_Task description_: The line with "R54F near target T98, E133, E136 and D137." marks the start; please set it down along with all later lines through the end of the material, exactly, leaving out pictures.

_Materials provided_:
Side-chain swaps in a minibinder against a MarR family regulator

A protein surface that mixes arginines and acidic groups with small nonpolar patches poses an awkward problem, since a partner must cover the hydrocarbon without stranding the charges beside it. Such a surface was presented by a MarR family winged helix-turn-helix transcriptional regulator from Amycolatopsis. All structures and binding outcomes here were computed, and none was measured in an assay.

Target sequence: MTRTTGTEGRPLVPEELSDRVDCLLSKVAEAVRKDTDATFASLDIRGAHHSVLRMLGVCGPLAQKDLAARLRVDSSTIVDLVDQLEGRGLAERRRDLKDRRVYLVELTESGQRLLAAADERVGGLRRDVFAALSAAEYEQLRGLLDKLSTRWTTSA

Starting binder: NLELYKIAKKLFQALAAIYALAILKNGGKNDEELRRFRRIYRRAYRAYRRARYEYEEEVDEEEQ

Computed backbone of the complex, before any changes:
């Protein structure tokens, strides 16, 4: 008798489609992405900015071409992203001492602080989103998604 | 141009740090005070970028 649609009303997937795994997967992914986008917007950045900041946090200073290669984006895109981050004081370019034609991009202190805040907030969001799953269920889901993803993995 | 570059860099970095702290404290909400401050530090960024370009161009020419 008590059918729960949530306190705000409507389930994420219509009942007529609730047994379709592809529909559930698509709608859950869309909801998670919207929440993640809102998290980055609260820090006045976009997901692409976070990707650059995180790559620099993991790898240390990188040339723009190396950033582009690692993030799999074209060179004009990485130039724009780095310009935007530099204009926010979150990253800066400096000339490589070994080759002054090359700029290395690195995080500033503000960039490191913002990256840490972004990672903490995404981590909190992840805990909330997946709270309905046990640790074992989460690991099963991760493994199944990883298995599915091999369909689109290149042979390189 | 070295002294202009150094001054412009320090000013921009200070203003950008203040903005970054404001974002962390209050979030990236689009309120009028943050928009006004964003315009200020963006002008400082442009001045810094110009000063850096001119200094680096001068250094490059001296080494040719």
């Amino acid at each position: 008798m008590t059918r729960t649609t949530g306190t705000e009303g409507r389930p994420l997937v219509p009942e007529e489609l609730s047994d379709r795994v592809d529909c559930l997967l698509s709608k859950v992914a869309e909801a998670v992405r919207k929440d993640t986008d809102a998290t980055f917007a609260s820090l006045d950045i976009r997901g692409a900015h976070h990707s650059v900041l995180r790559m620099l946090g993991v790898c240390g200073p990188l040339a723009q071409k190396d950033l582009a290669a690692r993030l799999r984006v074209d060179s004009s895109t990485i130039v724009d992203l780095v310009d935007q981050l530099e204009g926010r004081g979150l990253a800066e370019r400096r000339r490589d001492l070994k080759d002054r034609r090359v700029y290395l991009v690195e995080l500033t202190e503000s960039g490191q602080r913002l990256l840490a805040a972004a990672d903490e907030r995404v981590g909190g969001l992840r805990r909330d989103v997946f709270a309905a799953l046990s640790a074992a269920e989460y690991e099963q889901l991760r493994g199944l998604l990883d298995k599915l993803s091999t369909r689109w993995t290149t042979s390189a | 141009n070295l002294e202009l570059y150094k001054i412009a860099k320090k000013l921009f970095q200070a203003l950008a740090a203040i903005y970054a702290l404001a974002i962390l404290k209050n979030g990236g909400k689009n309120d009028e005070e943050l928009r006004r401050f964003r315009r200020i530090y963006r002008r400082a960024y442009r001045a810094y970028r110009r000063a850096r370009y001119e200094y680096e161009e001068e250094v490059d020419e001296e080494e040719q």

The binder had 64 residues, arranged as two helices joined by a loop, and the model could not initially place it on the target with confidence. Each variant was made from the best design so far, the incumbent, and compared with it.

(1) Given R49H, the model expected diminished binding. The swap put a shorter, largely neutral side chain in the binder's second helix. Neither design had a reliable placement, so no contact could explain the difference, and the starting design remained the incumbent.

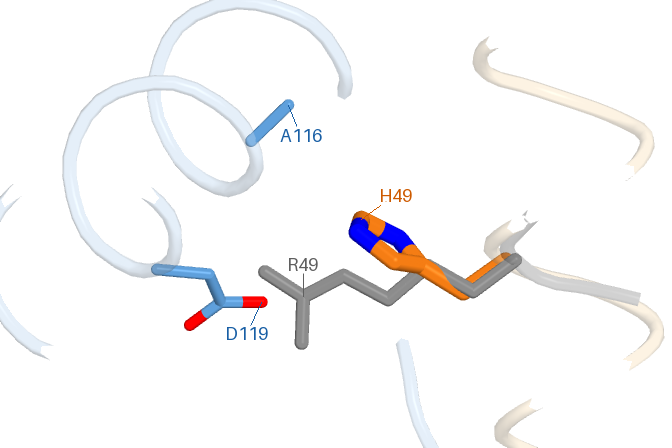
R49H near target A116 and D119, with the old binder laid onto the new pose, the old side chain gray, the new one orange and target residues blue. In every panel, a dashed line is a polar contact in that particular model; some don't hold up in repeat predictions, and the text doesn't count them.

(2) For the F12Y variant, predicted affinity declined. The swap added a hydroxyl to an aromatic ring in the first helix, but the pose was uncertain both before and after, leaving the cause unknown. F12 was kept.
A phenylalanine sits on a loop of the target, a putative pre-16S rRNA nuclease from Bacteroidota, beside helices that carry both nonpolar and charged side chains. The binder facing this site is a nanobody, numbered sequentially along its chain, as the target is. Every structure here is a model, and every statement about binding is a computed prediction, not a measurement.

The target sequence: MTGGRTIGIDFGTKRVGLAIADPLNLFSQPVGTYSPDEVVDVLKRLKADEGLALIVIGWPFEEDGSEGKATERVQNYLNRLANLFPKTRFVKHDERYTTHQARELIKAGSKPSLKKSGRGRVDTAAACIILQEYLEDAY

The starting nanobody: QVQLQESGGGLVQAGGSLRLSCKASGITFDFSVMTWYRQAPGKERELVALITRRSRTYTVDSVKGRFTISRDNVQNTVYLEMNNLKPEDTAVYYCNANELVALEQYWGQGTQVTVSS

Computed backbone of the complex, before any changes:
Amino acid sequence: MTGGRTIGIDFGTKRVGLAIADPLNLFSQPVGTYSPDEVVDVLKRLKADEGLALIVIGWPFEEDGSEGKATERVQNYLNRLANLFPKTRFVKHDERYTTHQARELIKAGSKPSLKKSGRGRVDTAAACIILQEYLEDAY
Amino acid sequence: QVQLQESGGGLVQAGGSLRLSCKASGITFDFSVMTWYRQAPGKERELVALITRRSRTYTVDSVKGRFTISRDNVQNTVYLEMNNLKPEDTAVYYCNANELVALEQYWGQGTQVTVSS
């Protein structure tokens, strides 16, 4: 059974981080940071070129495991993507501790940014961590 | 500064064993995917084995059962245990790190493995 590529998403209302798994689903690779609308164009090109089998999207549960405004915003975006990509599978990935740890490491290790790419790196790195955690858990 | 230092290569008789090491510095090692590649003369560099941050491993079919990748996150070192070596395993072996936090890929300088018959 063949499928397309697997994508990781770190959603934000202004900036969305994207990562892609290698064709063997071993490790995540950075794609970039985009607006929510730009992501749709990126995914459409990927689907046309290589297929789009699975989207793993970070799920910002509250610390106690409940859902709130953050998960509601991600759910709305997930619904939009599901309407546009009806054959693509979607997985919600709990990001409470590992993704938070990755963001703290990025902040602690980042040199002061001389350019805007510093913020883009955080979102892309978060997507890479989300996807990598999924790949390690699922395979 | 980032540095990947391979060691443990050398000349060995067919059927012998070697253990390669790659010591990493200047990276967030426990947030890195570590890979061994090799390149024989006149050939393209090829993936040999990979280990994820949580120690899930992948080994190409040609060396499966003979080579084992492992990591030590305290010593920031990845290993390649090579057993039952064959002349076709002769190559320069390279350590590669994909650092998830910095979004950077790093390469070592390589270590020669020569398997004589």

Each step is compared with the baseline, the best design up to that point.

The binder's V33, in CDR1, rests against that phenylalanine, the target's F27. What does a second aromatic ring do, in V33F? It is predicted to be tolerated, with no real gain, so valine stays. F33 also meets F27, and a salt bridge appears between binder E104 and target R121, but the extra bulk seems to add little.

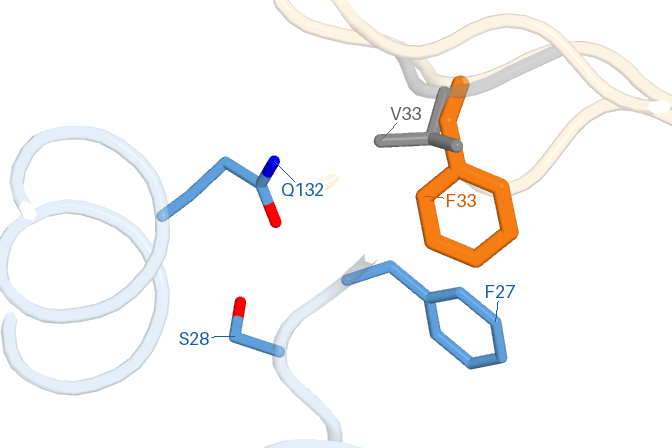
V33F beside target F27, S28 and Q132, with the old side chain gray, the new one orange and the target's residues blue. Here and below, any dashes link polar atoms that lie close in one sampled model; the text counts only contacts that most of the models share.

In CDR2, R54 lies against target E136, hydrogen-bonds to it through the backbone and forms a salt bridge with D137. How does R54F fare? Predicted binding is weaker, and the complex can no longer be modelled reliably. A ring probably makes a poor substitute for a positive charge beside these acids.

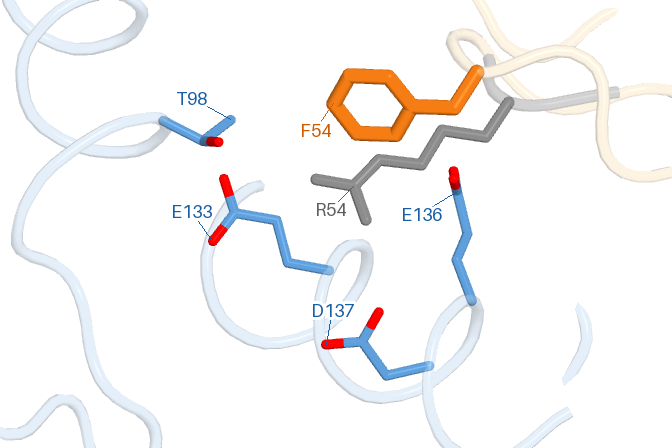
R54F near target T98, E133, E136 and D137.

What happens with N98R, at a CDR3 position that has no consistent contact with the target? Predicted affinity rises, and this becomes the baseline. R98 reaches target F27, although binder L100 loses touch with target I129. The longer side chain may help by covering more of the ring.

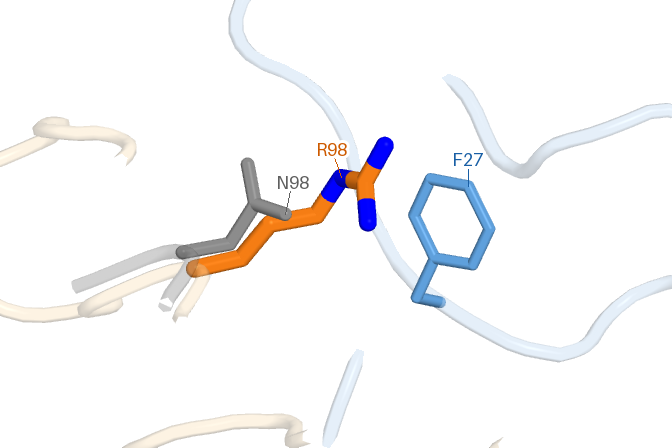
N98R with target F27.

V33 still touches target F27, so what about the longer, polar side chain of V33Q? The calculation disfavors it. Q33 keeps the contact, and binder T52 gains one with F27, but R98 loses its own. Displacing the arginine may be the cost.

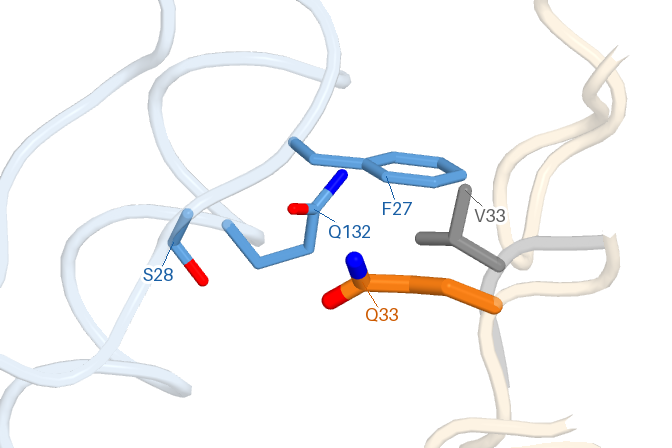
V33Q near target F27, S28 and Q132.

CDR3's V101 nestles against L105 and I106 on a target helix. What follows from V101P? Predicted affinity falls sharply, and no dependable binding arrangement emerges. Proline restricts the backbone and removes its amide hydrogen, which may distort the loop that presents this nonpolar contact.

_Response to this task_:
R54F near target T98, E133, E136 and D137.

What happens with N98R, at a CDR3 position that has no consistent contact with the target? Predicted affinity rises, and this becomes the baseline. R98 reaches target F27, although binder L100 loses touch with target I129. The longer side chain may help by covering more of the ring.

N98R with target F27.

V33 still touches target F27, so what about the longer, polar side chain of V33Q? The calculation disfavors it. Q33 keeps the contact, and binder T52 gains one with F27, but R98 loses its own. Displacing the arginine may be the cost.

V33Q near target F27, S28 and Q132.

CDR3's V101 nestles against L105 and I106 on a target helix. What follows from V101P? Predicted affinity falls sharply, and no dependable binding arrangement emerges. Proline restricts the backbone and removes its amide hydrogen, which may distort the loop that presents this nonpolar contact.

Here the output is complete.